Now what would it mean for a prostitute- you can imagine how she was thought of in the Biblical world, and if you can't read this- to use her own hair to do the above?  Imagine how this woman must have felt.  Did Jesus try to make her feel bad, yell at her for touching Him?, make an example of her?  No, he told a story to the religious superstars he was having dinner with:

"Two men owed money to a certain moneylender. One owed him 500 denarii, and the other 50.  Neither of them had the money to pay him back, so he canceled the debts of both. Now which of them will love him more?" [the host, Simon] replied, "I suppose the one who had the bigger debt canceled." "You have judged correctly," Jesus said. 
Then he turned toward the woman and said to Simon, "Do you see this woman? I came into your house. You did not give me any water for my feet, but she wet my feet with her tears and wiped them with her hair.  You did not give me a kiss, but this woman, from the time I entered, has not stopped kissing my feet.  You did not put oil on my head, but she has poured perfume on my feet.  

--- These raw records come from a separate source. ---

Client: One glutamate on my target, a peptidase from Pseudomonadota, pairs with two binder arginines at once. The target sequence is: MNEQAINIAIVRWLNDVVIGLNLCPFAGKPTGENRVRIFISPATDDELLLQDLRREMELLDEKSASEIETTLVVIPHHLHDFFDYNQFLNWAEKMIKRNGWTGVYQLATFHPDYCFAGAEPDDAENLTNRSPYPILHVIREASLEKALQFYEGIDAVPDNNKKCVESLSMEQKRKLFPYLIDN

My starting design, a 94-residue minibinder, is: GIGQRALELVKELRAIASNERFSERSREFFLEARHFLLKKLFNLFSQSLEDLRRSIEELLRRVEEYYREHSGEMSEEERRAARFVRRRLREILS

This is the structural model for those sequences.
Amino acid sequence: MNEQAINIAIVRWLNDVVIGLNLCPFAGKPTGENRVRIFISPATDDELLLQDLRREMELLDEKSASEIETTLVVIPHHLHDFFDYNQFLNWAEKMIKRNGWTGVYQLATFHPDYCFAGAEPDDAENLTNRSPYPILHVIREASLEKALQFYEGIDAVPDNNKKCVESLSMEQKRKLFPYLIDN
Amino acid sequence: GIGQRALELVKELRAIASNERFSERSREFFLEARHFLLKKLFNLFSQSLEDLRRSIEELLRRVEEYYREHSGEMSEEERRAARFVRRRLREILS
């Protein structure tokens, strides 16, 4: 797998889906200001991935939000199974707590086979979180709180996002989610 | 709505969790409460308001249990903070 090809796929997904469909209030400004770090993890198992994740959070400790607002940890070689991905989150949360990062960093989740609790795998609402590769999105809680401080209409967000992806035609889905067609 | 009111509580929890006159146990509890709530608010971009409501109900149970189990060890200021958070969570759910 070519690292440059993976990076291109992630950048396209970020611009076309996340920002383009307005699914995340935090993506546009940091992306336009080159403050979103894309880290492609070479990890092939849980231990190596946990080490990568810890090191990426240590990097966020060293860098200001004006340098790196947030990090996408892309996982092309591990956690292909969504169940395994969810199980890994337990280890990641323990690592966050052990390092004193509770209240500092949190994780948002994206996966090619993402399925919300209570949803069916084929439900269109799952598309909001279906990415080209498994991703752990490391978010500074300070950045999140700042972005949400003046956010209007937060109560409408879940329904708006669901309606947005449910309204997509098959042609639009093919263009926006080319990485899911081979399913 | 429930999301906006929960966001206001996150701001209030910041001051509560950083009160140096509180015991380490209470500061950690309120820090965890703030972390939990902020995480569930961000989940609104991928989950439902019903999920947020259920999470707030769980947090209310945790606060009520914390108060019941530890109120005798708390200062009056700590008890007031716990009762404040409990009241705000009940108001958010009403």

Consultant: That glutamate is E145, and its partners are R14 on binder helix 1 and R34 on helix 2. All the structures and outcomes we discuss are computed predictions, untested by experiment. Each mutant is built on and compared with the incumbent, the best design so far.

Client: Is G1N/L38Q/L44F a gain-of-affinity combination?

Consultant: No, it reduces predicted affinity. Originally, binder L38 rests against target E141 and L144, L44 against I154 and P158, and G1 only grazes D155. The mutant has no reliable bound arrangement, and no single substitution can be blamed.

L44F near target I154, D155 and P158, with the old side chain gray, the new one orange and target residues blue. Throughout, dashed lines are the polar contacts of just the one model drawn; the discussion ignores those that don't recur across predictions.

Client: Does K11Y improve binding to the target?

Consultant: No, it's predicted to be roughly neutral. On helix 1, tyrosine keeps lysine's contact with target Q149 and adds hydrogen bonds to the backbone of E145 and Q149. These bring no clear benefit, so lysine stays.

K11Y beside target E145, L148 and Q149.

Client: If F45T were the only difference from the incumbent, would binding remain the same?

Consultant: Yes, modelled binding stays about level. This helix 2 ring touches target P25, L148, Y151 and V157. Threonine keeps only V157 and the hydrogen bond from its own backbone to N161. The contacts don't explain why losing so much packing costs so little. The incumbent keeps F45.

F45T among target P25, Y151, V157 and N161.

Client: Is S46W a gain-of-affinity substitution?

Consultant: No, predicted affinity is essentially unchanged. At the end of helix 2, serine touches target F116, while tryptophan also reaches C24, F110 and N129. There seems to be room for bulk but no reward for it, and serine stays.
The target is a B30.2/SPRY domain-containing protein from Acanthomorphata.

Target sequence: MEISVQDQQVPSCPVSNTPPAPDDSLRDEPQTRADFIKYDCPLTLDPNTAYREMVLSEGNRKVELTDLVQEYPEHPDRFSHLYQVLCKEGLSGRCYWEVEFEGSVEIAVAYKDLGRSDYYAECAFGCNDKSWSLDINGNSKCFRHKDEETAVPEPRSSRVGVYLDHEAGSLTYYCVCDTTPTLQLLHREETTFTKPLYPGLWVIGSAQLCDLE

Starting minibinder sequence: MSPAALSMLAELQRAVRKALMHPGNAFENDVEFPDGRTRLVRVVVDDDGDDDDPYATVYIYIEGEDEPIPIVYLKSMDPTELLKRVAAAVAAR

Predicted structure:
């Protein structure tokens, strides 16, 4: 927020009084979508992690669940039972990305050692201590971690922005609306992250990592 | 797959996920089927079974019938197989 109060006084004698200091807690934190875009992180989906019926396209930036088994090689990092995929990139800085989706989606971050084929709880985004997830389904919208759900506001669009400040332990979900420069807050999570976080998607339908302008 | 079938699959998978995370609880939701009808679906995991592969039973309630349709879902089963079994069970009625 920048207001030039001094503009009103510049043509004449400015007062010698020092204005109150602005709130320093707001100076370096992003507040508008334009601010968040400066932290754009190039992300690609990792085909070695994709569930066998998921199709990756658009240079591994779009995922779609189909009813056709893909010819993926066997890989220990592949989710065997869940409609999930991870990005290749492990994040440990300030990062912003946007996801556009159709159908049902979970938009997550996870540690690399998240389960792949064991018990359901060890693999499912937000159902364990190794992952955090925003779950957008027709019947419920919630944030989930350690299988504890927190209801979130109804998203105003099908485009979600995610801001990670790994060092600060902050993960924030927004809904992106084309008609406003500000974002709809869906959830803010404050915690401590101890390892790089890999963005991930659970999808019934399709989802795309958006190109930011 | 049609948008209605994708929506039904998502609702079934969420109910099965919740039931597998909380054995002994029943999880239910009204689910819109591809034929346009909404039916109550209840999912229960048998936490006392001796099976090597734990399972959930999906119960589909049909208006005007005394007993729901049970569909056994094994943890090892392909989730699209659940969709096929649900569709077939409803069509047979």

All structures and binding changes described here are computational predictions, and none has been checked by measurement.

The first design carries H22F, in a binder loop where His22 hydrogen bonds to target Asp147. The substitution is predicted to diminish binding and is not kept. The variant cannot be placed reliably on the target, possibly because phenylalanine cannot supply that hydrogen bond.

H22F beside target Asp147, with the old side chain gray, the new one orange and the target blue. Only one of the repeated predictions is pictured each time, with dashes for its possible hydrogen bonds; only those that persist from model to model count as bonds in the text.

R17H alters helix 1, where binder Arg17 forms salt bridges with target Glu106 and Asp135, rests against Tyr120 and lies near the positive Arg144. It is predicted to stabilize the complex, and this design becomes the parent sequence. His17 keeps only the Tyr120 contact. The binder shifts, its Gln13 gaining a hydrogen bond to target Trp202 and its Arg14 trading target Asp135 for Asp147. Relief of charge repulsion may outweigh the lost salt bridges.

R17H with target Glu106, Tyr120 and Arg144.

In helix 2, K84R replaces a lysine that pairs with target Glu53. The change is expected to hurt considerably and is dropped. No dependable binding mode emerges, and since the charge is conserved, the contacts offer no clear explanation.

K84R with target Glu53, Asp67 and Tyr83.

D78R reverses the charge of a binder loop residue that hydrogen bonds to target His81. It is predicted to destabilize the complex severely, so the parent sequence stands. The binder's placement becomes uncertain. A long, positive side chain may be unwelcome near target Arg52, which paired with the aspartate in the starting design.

Hmmm.  Sounds like He's encouraging what she did, not reminding her how she needs to be 'more than a fan' or that she needs to go 'all in'.  In fact, some people may be going 'all in' just speaking with us about Christian things.  But in order to know that we'd have to actually know them, live with them, be friends with them and love them.

Or you could just quote a single Bible verse on your voicemail and leave it at that.  And if they don't get converted by it, well that's their problem, isn't it?